EXERCISE INSTRUCTIONS:
Each line below from the one containing "## Candidate 4: G102S" through the one containing "G102S scored far" is to be given again exactly, and no line outside that span.

DATA SHOWN:
------
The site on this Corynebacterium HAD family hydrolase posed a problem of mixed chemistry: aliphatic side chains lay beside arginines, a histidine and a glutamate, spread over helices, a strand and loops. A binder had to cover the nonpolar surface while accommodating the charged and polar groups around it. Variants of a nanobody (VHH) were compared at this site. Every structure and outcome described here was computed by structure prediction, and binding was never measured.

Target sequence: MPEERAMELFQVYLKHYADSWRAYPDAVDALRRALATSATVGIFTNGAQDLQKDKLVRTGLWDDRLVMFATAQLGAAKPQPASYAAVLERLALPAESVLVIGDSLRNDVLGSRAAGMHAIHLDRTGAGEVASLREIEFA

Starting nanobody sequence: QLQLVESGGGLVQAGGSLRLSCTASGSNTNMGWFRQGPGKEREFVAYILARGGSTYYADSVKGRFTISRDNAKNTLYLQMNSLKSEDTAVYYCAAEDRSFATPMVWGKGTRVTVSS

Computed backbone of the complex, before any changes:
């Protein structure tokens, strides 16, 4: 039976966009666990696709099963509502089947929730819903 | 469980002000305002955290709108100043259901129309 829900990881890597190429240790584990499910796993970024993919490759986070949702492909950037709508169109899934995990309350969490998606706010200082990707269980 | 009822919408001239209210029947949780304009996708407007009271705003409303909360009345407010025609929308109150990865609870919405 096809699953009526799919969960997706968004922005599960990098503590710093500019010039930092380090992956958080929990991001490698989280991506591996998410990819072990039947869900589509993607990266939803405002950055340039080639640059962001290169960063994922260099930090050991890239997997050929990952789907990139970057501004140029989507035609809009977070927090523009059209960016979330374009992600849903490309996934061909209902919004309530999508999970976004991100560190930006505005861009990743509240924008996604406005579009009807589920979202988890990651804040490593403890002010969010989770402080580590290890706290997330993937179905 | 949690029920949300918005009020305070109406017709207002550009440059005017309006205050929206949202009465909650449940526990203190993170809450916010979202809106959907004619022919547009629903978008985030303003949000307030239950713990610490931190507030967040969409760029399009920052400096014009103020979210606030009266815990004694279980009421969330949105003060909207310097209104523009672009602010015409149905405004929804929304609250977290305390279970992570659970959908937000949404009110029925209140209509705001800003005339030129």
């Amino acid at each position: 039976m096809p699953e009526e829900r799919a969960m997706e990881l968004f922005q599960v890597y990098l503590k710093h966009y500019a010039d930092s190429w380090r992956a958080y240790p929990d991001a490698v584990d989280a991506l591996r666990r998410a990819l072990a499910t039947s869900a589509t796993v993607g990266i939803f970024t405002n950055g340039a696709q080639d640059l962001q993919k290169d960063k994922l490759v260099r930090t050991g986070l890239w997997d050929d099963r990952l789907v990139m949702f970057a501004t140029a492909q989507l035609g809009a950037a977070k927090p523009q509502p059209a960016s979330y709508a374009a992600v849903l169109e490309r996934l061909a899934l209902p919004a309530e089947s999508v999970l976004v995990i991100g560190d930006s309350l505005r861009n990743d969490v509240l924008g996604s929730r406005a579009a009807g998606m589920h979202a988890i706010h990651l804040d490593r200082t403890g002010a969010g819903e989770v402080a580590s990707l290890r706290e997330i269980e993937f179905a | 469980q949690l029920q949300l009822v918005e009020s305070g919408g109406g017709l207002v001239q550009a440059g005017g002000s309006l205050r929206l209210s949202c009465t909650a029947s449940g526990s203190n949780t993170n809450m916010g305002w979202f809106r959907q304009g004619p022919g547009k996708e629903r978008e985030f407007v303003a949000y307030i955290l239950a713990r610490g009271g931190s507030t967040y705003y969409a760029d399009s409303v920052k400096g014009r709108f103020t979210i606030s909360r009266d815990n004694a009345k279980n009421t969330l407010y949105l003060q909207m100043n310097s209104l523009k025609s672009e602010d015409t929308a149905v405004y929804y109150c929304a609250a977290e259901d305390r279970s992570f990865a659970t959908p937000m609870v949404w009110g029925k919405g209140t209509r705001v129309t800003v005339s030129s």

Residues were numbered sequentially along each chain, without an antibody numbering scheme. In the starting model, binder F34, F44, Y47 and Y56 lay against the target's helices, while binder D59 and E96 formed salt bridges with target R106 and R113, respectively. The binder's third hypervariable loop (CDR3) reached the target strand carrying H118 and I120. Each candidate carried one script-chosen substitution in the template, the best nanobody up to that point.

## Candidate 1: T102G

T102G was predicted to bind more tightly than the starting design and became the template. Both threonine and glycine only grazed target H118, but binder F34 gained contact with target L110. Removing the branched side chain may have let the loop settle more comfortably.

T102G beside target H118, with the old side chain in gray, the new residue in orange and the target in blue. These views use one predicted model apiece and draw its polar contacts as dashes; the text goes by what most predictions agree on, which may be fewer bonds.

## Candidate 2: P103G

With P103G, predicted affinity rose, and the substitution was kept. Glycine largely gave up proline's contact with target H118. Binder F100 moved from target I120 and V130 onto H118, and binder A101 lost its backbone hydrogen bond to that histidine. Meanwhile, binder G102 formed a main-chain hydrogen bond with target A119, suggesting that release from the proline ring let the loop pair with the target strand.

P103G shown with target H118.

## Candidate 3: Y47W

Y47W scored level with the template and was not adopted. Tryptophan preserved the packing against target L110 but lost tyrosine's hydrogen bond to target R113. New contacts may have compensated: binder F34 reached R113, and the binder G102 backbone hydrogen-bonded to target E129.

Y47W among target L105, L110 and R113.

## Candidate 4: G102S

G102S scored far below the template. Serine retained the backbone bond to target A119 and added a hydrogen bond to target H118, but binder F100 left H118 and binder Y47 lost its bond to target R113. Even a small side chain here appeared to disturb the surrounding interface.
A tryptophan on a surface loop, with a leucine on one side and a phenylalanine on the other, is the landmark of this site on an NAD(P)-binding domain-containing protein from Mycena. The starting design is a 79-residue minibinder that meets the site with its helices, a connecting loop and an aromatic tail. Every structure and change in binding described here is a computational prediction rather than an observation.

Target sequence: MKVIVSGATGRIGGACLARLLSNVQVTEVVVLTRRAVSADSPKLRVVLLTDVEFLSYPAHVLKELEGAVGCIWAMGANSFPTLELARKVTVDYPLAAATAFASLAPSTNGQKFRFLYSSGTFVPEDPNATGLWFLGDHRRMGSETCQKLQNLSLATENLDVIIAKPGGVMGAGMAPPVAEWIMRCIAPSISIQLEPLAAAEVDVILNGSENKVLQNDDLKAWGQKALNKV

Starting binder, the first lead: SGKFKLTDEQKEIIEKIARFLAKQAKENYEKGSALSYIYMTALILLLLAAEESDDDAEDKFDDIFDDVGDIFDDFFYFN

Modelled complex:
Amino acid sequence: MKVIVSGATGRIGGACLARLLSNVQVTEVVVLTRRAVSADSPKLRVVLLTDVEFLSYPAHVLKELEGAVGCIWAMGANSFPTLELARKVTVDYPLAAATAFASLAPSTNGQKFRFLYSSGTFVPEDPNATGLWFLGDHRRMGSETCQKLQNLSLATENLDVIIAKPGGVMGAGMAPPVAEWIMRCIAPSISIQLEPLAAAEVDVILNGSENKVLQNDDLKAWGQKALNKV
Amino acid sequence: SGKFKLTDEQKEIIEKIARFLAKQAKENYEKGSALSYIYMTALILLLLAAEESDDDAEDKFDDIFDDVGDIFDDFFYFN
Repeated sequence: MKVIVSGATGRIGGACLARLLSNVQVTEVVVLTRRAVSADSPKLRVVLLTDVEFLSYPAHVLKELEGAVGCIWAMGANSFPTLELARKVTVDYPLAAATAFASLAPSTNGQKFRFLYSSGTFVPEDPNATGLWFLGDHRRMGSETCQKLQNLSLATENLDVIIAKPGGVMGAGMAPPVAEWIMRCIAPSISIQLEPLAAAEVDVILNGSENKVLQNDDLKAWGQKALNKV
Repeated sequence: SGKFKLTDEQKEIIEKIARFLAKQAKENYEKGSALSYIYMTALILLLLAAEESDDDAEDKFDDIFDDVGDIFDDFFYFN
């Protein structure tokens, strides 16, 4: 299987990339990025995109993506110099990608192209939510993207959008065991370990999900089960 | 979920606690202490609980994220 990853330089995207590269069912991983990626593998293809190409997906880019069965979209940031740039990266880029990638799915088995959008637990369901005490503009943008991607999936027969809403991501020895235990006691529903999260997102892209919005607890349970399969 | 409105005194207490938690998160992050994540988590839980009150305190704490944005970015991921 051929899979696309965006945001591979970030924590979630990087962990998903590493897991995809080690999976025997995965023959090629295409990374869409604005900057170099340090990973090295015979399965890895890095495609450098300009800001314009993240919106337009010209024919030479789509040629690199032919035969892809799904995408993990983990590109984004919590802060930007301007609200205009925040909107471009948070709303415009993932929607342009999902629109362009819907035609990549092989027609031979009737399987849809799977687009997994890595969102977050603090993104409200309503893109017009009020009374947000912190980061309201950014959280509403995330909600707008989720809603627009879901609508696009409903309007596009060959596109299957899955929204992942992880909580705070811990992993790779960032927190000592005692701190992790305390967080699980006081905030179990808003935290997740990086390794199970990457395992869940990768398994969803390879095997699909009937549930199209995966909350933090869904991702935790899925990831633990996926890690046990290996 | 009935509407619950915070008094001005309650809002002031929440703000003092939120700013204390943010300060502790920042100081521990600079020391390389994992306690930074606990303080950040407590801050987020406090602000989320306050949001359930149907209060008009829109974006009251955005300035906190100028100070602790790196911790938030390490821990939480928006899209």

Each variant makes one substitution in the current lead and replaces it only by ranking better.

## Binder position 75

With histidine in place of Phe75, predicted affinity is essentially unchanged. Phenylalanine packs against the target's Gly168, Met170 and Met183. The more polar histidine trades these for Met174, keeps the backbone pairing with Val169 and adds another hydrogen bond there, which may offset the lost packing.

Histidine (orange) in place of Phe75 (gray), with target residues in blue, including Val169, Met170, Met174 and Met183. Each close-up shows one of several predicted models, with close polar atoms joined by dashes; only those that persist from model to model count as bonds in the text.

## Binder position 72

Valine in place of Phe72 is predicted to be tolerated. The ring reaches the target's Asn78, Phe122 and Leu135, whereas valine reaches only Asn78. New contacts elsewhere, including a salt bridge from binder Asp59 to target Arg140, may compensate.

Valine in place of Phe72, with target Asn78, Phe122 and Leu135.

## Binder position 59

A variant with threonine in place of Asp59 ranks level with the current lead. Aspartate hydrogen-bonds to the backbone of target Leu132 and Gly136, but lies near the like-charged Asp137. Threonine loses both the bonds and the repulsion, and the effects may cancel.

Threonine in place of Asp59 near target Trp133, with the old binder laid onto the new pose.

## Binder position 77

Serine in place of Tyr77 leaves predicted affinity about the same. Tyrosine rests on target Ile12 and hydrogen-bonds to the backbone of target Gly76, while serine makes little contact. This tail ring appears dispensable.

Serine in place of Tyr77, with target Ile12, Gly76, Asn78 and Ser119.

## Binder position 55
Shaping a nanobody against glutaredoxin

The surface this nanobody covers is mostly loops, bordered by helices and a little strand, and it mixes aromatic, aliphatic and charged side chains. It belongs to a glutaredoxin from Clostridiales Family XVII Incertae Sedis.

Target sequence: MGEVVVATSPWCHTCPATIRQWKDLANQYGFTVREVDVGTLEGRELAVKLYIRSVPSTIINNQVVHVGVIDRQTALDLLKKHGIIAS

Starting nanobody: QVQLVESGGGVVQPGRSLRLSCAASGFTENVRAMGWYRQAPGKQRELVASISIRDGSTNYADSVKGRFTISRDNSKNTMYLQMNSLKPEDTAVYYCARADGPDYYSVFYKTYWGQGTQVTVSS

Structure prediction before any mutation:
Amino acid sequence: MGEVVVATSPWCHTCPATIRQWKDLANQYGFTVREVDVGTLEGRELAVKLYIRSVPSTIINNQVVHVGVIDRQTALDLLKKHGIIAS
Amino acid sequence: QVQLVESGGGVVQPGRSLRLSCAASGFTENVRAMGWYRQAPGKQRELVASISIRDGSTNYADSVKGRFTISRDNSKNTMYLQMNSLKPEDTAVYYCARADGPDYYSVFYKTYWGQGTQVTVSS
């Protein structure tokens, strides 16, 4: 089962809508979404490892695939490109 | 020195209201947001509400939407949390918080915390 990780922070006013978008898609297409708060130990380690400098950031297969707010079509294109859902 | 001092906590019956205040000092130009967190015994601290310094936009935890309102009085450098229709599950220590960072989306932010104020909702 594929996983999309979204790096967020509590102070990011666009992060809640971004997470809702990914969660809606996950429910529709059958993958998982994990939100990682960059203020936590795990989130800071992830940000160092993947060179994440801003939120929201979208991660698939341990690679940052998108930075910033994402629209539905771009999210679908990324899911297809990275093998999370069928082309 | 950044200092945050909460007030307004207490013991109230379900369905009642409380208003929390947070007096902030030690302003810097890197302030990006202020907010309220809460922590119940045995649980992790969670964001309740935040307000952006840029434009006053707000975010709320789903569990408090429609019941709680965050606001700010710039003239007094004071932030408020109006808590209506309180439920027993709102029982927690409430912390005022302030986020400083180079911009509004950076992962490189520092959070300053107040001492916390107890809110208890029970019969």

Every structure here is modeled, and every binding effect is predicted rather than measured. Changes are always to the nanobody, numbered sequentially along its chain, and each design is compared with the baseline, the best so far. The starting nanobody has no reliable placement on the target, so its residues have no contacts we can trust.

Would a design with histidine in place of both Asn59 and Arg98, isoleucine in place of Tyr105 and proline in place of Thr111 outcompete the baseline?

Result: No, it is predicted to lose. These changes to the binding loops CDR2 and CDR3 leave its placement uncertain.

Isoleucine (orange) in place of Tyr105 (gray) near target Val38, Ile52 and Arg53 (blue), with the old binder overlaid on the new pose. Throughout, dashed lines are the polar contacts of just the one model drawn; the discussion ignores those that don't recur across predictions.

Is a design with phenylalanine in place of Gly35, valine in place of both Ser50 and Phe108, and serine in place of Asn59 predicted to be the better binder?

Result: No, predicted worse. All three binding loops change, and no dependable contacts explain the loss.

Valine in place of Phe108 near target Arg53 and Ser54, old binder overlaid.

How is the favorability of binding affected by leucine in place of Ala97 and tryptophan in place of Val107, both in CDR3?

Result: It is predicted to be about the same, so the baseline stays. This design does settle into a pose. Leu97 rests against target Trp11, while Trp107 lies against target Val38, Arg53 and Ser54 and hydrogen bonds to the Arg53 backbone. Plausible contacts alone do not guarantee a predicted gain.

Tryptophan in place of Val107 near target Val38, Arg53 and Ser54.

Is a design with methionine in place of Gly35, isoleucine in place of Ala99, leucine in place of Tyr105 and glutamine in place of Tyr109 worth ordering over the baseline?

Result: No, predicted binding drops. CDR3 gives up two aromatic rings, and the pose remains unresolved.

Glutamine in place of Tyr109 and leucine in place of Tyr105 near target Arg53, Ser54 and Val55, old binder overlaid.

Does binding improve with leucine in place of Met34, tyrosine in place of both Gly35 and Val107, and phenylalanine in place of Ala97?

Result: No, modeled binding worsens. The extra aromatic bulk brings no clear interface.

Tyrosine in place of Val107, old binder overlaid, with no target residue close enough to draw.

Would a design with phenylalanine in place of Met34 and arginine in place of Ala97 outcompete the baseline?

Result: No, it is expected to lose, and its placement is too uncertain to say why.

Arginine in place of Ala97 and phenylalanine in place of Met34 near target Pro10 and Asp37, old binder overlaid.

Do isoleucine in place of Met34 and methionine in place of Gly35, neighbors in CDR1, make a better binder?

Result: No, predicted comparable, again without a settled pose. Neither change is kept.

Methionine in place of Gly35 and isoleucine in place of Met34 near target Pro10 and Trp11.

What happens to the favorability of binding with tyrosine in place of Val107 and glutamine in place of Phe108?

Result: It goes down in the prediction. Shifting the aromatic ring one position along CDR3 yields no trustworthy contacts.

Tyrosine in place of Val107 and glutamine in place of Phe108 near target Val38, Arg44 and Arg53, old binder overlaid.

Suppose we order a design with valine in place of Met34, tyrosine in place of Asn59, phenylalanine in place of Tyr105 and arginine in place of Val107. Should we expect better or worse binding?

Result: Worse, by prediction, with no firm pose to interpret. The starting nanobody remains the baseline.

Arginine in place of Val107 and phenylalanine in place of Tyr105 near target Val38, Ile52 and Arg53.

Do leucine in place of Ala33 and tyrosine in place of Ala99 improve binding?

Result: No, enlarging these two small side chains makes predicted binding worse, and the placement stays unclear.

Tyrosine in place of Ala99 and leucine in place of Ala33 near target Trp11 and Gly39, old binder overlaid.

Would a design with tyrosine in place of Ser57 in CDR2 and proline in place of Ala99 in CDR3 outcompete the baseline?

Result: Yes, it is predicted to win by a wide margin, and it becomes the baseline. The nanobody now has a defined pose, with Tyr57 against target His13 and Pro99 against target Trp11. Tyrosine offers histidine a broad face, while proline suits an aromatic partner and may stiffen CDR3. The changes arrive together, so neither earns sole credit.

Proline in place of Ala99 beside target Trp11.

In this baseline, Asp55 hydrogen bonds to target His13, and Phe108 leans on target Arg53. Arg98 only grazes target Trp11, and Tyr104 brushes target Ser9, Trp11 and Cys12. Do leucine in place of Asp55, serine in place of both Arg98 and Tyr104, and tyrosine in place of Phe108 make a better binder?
------
RESPONSE BOX:
## Candidate 4: G102S

G102S scored far below the template. Serine retained the backbone bond to target A119 and added a hydrogen bond to target H118, but binder F100 left H118 and binder Y47 lost its bond to target R113. Even a small side chain here appeared to disturb the surrounding interface.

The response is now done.